Había sido, un joven alegre, el más bromista de sus compañeros. Pero ahora sólo tenía, una idea en mente: morirse. Y, si no intentaba, el suicidio, es porque no tenía, ni fuerzas para ello.

Apático, triste, amargado. ¿Cuál es la causa, por, la,  qué de repente, un muchacho alegre, se convierte en un cadáver viviente?

Con toda seguridad, la muerte de su mejor amigo.

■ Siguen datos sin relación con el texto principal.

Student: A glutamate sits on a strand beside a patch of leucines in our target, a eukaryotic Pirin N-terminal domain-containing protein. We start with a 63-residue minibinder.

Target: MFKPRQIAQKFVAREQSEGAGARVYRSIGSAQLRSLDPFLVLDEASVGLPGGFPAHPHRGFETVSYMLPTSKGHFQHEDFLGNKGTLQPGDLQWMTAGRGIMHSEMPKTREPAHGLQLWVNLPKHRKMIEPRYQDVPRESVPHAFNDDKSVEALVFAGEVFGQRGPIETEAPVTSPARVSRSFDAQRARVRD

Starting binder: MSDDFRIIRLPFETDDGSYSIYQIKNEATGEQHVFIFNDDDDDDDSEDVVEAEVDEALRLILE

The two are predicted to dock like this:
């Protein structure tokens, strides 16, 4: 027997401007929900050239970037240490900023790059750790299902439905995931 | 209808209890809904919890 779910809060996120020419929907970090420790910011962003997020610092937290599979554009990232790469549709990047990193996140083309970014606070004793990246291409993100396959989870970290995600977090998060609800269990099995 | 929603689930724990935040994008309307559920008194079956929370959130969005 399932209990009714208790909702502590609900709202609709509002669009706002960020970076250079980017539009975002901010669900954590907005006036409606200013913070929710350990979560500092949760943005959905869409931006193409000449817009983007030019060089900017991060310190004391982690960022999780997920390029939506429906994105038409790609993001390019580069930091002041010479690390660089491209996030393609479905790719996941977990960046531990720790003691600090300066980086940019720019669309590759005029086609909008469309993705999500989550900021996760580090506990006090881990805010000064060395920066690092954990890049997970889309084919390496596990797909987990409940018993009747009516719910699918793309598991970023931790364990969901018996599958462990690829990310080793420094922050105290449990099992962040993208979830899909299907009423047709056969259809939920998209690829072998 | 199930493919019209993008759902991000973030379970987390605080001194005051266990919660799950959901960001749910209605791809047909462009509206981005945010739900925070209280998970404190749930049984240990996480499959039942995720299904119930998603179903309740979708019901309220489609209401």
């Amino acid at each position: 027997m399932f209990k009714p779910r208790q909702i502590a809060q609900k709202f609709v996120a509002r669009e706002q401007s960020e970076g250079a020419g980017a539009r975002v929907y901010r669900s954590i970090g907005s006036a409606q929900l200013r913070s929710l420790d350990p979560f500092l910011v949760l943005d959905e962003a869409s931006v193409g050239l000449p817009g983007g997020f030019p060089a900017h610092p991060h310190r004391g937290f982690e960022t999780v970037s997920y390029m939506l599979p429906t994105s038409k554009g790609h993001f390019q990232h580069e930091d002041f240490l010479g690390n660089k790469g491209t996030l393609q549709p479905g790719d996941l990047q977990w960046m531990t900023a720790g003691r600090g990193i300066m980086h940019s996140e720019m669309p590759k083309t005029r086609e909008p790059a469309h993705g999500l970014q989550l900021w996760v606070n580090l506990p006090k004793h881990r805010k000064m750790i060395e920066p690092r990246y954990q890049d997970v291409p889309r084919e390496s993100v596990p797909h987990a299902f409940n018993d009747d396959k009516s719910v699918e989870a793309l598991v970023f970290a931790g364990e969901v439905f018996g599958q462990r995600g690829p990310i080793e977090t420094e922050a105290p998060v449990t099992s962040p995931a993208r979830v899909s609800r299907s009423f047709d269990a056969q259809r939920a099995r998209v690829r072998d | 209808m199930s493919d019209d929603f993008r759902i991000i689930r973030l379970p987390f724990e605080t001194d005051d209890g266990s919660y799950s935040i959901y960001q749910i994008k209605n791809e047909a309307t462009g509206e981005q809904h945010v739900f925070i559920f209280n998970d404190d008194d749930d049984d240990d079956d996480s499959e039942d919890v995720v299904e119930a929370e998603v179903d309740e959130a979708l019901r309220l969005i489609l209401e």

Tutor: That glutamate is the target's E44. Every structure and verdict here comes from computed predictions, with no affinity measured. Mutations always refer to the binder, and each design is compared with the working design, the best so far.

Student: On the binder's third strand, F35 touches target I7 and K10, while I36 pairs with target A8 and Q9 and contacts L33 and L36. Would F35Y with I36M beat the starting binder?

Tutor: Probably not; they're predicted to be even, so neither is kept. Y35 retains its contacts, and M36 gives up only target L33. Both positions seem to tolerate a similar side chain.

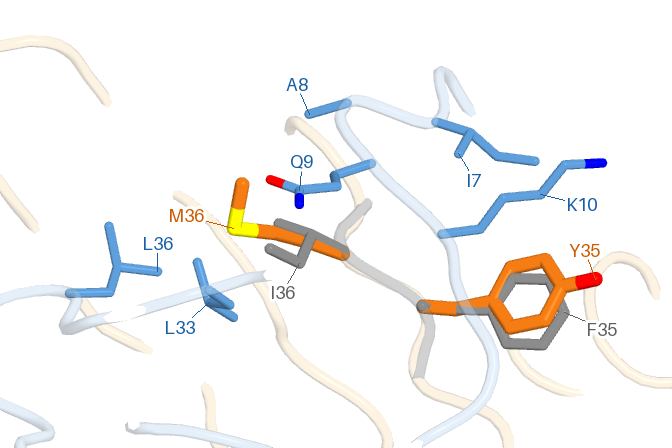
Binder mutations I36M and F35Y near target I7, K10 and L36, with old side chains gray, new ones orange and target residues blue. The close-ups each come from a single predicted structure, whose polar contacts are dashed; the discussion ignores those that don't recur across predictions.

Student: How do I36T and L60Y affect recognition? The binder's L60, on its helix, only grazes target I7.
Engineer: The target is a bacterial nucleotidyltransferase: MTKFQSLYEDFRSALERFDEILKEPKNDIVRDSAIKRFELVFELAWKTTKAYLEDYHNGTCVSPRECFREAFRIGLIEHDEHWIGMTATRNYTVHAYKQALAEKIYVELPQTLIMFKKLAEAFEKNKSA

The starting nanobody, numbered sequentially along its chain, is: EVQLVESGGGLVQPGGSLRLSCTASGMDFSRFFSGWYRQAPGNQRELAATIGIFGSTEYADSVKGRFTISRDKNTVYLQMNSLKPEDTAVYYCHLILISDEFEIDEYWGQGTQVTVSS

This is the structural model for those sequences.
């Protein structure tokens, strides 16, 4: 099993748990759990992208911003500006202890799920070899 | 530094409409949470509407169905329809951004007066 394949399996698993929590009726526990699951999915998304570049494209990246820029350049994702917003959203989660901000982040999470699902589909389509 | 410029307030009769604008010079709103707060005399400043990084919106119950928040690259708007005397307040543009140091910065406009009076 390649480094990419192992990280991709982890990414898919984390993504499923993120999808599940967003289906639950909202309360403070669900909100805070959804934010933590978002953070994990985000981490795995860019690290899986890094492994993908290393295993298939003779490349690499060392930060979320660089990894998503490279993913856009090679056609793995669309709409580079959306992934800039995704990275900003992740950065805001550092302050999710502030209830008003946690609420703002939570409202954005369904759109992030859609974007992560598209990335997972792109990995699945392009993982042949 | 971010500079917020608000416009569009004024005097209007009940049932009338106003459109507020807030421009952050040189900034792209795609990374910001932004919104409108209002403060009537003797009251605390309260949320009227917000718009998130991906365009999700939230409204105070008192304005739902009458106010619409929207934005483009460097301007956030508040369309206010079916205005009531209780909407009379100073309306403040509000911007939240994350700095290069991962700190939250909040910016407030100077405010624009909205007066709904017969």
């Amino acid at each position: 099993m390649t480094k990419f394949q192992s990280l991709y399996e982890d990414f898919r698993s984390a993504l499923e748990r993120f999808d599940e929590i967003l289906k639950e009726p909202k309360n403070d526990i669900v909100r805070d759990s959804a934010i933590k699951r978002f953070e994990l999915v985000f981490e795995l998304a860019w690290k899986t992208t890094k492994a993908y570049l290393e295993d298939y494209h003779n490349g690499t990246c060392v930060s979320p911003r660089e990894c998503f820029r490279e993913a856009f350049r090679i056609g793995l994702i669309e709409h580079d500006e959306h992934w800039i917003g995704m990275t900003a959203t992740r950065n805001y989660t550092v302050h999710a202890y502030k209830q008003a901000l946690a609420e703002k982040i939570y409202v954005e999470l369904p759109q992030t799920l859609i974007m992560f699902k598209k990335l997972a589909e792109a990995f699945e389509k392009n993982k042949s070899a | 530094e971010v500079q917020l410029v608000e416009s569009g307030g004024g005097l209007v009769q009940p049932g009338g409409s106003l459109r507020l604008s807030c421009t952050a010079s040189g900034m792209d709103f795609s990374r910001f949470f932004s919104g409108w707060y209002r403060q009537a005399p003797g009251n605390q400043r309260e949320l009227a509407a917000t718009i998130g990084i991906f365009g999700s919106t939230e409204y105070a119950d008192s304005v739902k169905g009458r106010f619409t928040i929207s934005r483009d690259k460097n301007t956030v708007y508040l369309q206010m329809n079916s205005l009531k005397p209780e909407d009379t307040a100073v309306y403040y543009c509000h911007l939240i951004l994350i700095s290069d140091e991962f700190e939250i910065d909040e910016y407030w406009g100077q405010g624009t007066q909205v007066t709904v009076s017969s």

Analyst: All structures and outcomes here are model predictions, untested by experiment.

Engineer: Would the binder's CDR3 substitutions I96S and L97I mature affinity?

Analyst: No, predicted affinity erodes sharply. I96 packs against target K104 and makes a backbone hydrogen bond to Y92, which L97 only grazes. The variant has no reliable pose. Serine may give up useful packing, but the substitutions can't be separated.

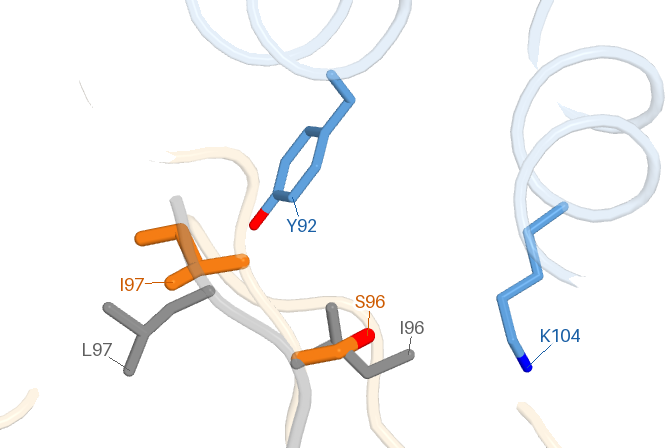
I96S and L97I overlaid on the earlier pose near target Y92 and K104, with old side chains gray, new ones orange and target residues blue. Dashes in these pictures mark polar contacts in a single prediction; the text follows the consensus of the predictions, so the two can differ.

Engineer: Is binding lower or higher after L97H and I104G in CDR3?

Aquel sábado, fue un día aciago. Javier acababa, de cumplir los diecinueve años, sus padres, le habían regalado un coche, y, fue a estrenarlo con sus amigos. Todo fue bien hasta que a Pedro, el más joven. Y, su  mejor amigo, se le ocurrió, decirle que se lo prestará; al principio se opuso, pero luego, ante la insistencia de todos, cedió; y,  todo iba bien,  hasta que, un camión se cruzó, con ellos; Pedro, no lo pudo esquivar, y, en un instante acabó todo. Murieron, Pedro, y, otro de los chicos, Javier, sufrió fracturas en los brazos, y, piernas; de eso se repuso, de lo que no se pudo, reponer fue del dolor, de la muerte de su amigo, muerte de la que se creía, culpable

A ratos,  le venía a la mente, los momentos, en los que su amigo,  los entretenía, a todos tocando, la mandolina.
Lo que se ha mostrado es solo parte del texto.